For many years, beginning when I was in college, I went to a dentist whose office was within two blocks of the Museum of Modern Art (MOMA). Whenever the opportunity presented itself, I would also stop at Chock full o’Nuts next door for a brownie. (For those of you who have never heard of this chain, consider it a more vanilla Starbucks.) And if I had extra time, I would spend some time at the MOMA. I won’t say that this made visiting a dentist pleasurable but I always enjoyed the time spent at the MOMA.
Many years later, I still enjoy spending time at the MOMA. Yesterday was such an opportunity. My younger daughter and I were in New York City for the day and after lunch we stopped by the museum. In all the previous visits to the museum, rarely have modern art and economics crossed paths (unless you consider the $ value of some of the art) but yesterday we saw a very dynamic exhibit entitled “Foreclosed: Rehousing the American Dream.” As you enter this exhibit, you pass by a map of the United States that shows foreclosures by state with different colors representing the different percentages of foreclosure.
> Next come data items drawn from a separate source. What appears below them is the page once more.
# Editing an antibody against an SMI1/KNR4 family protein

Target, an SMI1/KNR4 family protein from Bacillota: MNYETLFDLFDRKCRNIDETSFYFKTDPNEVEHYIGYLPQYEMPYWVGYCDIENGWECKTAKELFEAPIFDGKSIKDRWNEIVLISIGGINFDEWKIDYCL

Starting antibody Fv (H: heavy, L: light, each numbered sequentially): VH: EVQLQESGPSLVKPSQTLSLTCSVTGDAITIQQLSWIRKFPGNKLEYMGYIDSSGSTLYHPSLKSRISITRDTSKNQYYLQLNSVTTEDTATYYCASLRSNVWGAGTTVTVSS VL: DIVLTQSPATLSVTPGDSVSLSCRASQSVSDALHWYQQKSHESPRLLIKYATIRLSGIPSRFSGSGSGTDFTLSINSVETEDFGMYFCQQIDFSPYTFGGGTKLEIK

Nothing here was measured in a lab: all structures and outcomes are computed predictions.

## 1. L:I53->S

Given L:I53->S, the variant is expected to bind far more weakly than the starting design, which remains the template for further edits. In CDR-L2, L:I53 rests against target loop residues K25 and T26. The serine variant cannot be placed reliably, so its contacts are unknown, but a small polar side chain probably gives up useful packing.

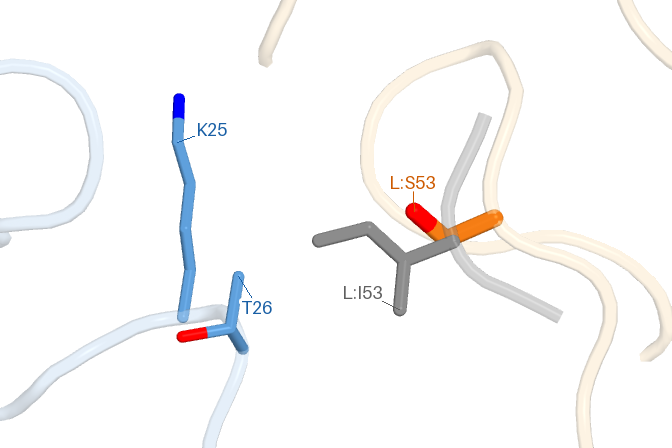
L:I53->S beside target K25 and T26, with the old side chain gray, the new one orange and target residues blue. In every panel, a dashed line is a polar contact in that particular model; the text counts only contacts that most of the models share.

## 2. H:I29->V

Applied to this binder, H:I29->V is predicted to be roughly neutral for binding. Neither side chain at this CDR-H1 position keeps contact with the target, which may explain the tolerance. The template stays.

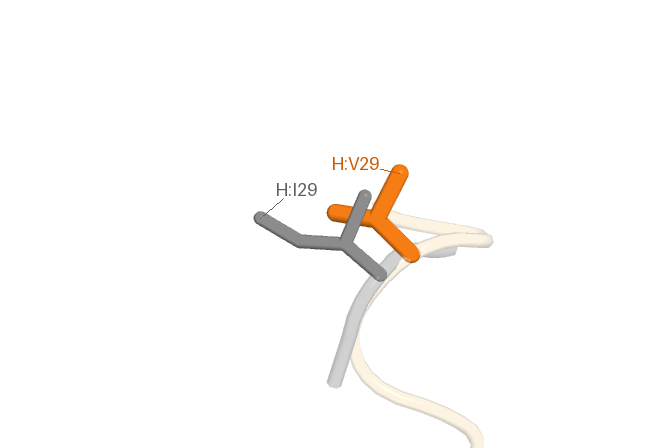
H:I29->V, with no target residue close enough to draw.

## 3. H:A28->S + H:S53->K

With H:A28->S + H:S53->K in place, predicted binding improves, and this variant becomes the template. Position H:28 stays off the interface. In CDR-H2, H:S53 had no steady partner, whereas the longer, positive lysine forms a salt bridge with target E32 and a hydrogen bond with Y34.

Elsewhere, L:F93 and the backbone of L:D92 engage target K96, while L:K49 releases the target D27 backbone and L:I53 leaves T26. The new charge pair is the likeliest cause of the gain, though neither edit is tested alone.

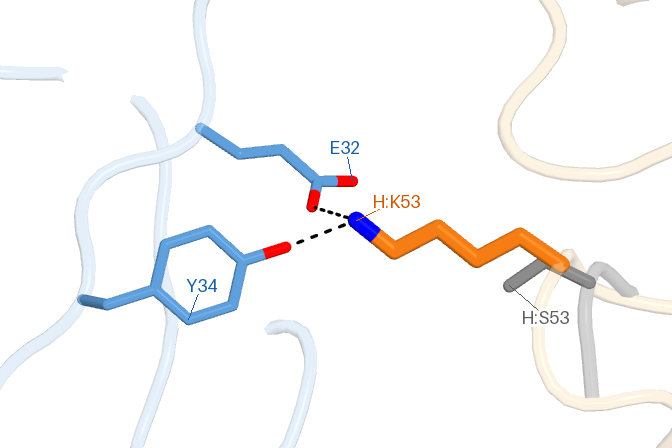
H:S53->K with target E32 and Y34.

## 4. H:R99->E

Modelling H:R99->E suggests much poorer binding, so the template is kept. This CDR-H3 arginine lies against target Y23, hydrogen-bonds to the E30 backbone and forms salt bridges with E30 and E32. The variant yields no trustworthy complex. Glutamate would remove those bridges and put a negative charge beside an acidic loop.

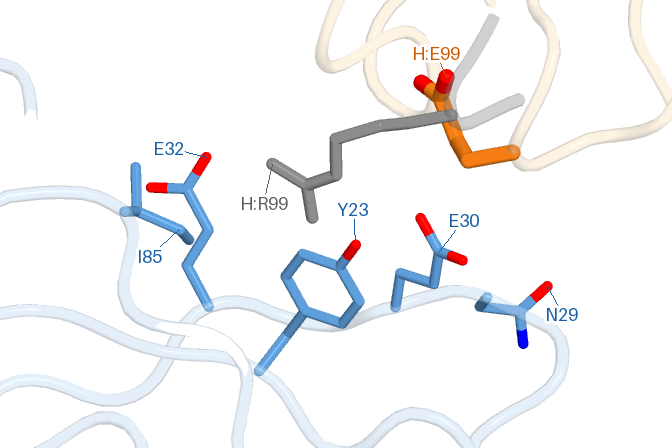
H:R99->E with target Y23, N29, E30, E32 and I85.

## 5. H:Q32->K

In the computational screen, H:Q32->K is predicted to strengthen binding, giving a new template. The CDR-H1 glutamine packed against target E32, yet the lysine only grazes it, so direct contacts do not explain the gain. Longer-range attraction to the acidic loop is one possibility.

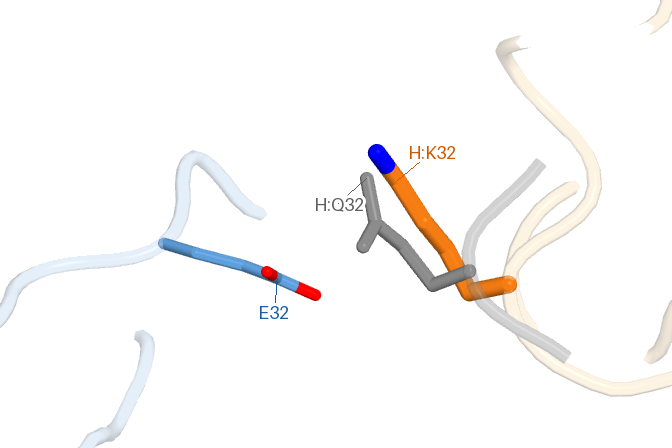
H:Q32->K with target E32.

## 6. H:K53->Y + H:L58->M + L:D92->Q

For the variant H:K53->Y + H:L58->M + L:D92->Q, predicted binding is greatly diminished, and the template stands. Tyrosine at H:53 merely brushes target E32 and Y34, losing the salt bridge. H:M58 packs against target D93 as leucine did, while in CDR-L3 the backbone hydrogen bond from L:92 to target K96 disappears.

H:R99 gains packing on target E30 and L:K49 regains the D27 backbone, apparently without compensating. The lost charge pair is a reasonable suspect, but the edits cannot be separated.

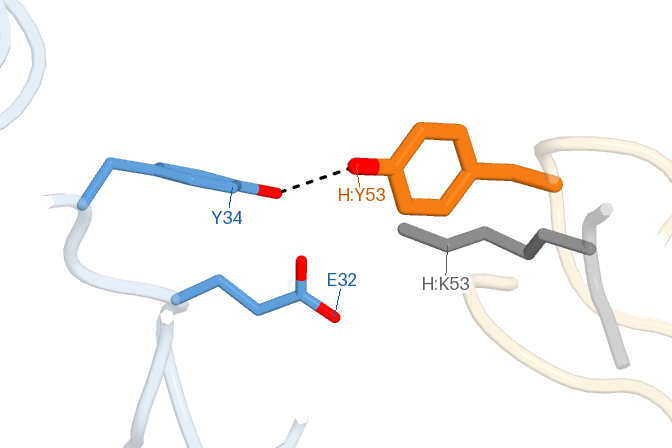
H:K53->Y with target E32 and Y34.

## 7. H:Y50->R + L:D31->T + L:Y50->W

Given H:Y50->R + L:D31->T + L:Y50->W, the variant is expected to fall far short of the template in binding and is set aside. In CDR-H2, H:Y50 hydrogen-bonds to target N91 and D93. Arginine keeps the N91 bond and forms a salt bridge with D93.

Clearly, as is visible and as we all know, we have a serious foreclosure problem prompted by a serious recession (and lackluster recovery) with housing and mortgages as a cause and also a victim.
As noted on the museum website:
Foreclosed: Rehousing the American Dream is an exploration of new architectural possibilities for cities and suburbs in the aftermath of the recent foreclosure crisis. During the summer of 2011, five interdisciplinary teams of architects, urban planners, ecologists, engineers, and landscape designers worked in public workshops at MOMA PS 1 to envision new housing and transportation infrastructures that could catalyze urban transportation, particularly in the country’s suburbs.
This effort was in response to a report prepared by the Buell Center at Columbia University and the end products were a series of inventive solutions to the issues confronting our suburbs with specific recommendations for five important suburbs across the country. Now why did this exhibit fascinate my 11 year old daughter? The answer is not that she has studied these issues in 5th grade nor is it that I have spent time with her talking about foreclosures. The answer is that the exhibit included “a wide array of models, renderings, animations, and analytical materials” that captured her attention and her interest.
Very often disciplines divide serious issues, which are then studied in one silo when the problem and the solution transcend many silos and disciplines. As the exhibit clearly demonstrates, we can “rehouse the American dream” but certainly not by doing the same old things in the same old ways. See the exhibit before it closes on August 13th or pick up the book which has the same title. Economics and architecture never looked better together.